What to work on. Copy every line of the listing that holds the string "added".
--- Extracted data ---
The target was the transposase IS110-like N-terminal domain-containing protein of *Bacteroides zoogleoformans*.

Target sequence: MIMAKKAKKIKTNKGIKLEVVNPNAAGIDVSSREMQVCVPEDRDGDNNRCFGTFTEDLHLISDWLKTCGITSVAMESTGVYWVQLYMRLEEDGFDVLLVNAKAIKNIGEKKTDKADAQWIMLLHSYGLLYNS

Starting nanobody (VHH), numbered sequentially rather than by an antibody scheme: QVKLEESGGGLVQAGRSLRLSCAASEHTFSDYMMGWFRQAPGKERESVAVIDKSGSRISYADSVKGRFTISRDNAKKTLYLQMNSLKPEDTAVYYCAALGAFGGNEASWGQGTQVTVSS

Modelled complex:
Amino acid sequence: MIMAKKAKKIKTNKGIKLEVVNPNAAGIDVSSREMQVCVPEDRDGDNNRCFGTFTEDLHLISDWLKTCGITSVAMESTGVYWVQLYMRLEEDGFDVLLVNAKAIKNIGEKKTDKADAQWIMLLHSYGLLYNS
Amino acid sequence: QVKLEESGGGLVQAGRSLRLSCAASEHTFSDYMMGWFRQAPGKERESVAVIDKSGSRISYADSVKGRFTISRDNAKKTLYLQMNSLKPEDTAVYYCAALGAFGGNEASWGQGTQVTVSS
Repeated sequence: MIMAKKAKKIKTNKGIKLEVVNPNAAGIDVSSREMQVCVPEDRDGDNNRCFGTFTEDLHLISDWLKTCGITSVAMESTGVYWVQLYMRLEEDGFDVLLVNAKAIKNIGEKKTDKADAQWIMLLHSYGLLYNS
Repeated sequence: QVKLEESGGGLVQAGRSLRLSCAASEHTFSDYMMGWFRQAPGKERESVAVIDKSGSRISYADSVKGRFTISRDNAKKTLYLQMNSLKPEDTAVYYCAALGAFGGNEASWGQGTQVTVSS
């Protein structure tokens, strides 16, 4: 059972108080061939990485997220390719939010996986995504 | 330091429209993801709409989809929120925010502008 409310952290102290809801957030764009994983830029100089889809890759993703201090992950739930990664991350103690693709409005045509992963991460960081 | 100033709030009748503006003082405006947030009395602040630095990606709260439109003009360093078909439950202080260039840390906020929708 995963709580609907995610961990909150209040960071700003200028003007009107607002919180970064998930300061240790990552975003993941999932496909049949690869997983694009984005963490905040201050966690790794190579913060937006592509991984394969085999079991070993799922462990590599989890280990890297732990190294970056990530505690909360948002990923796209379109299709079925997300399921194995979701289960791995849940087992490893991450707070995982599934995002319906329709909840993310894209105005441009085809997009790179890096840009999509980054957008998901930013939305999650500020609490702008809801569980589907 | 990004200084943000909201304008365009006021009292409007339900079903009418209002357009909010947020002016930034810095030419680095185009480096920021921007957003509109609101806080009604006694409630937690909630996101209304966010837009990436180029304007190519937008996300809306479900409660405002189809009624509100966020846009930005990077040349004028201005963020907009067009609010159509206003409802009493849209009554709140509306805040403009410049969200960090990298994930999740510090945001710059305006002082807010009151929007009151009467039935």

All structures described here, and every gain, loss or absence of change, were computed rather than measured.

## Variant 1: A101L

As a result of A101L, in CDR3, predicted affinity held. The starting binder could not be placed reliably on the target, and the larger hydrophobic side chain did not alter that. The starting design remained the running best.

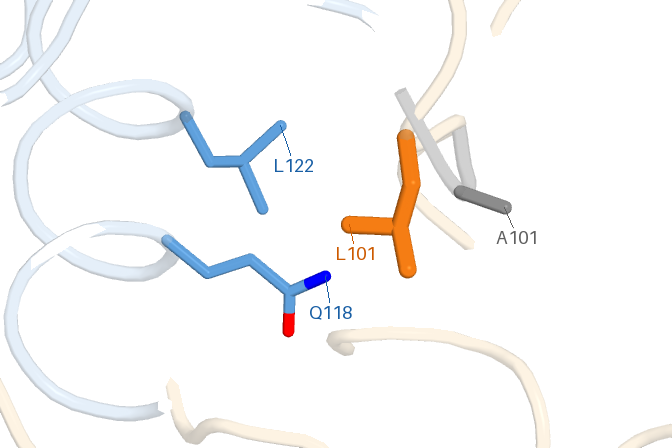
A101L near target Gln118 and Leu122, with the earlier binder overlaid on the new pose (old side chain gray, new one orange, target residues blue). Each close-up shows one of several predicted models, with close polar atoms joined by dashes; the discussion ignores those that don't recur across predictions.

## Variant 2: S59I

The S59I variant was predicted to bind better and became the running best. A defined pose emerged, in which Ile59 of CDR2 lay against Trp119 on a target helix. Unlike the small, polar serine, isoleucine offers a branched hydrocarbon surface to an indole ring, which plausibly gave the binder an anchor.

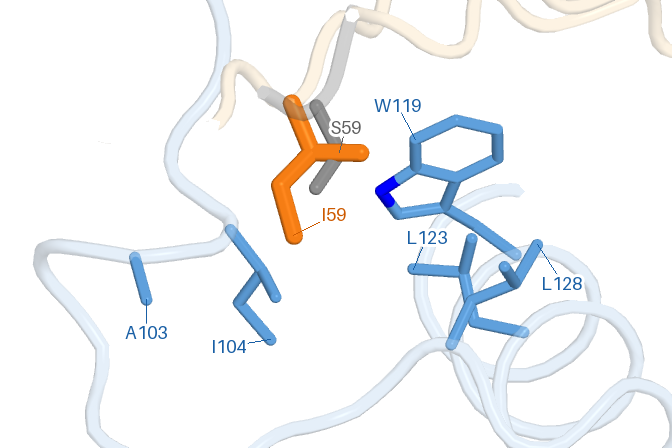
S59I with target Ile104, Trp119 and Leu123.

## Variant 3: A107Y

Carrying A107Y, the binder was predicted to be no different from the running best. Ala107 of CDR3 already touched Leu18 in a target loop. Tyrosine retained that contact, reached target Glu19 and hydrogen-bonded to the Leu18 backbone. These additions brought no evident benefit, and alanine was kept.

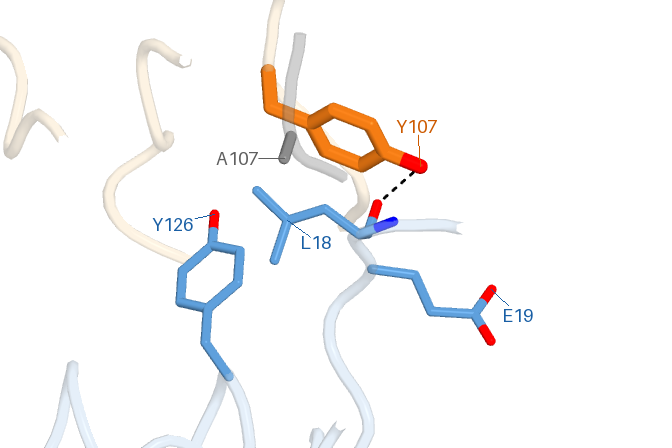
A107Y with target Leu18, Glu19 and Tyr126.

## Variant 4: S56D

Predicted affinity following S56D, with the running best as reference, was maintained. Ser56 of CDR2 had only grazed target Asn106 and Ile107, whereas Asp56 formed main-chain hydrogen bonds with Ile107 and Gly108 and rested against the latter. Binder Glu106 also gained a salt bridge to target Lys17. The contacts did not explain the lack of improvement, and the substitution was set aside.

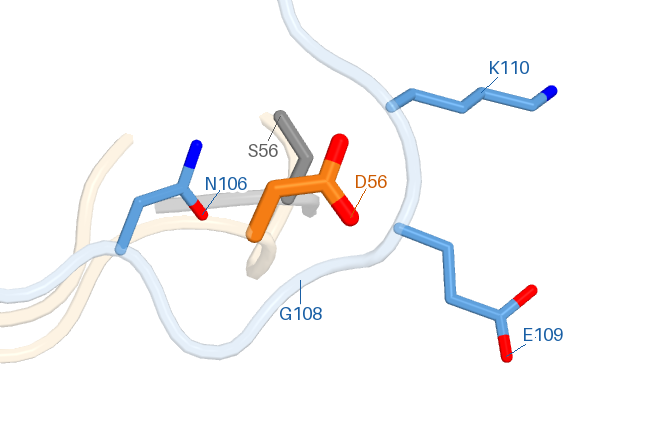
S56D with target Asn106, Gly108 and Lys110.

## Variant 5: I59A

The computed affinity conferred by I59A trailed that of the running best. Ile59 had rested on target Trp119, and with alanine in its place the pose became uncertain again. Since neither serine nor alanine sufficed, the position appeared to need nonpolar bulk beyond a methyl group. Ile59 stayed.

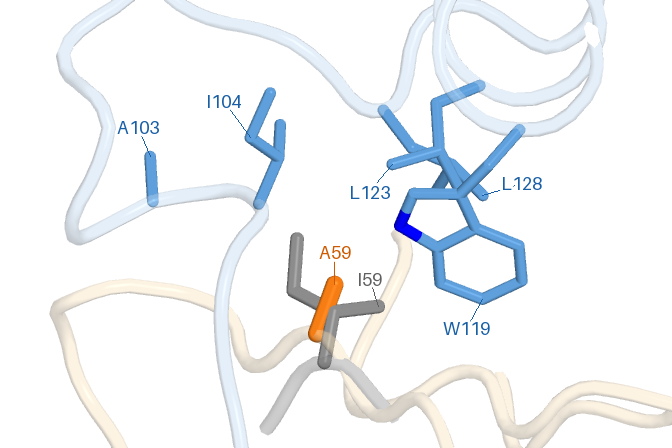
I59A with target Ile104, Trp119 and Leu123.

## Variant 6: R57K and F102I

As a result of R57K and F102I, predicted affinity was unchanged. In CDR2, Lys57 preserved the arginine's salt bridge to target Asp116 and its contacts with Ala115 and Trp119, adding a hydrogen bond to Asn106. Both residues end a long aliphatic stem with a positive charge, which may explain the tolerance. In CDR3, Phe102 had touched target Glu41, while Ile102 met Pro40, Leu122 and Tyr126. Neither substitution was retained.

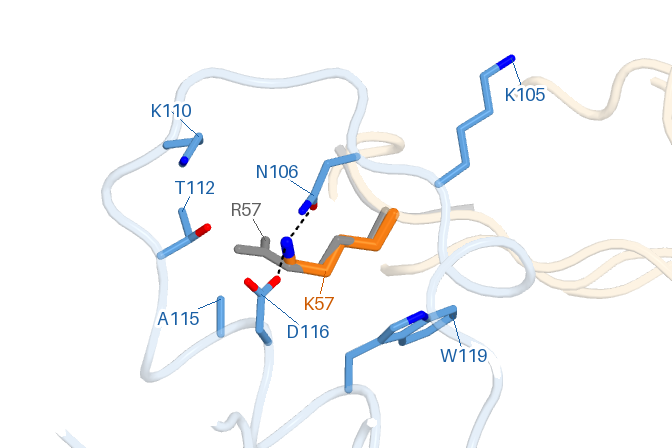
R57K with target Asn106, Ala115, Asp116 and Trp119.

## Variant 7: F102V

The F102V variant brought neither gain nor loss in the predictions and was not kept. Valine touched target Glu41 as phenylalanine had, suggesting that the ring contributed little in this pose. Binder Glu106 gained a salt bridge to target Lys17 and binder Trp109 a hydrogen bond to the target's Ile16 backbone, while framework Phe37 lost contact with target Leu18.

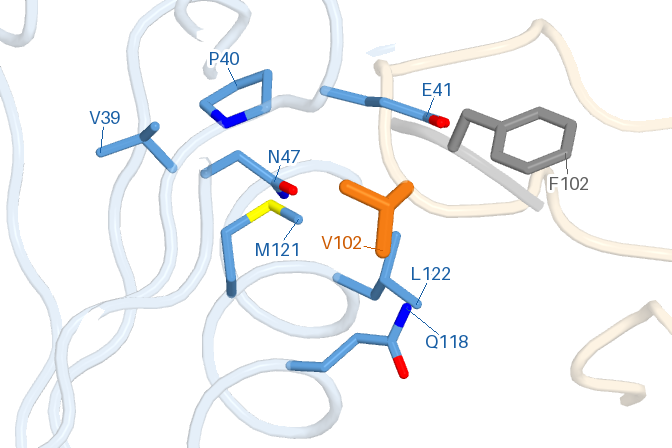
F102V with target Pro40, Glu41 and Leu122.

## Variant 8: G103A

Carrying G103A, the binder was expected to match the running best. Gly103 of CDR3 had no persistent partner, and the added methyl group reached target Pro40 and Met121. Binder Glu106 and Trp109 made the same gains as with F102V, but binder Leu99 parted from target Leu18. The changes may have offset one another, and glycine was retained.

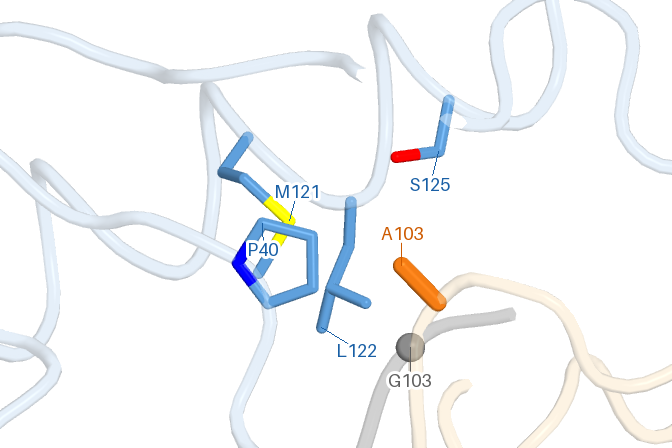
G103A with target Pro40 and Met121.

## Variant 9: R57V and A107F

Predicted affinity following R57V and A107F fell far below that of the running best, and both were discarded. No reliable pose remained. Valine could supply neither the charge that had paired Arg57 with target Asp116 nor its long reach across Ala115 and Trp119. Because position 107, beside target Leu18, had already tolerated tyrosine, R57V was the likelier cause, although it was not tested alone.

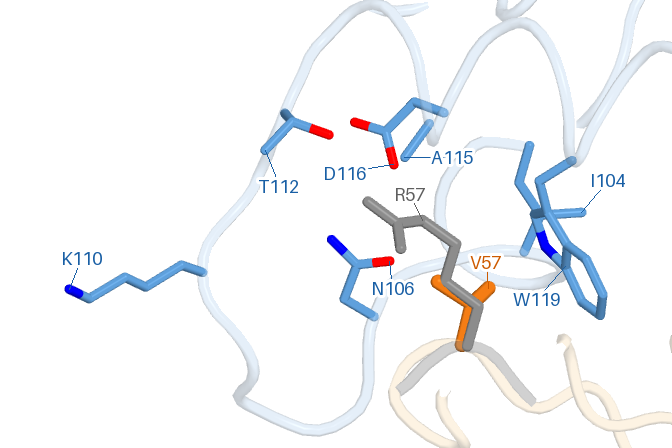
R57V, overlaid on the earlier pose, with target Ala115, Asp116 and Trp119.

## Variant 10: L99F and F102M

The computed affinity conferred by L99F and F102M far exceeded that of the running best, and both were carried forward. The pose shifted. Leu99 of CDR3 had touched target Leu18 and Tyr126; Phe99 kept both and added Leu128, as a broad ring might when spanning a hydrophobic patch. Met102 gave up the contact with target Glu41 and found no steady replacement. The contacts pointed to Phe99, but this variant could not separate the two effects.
---
Output for this task.
Carrying G103A, the binder was expected to match the running best. Gly103 of CDR3 had no persistent partner, and the added methyl group reached target Pro40 and Met121. Binder Glu106 and Trp109 made the same gains as with F102V, but binder Leu99 parted from target Leu18. The changes may have offset one another, and glycine was retained.
The computed affinity conferred by L99F and F102M far exceeded that of the running best, and both were carried forward. The pose shifted. Leu99 of CDR3 had touched target Leu18 and Tyr126; Phe99 kept both and added Leu128, as a broad ring might when spanning a hydrophobic patch. Met102 gave up the contact with target Glu41 and found no steady replacement. The contacts pointed to Phe99, but this variant could not separate the two effects.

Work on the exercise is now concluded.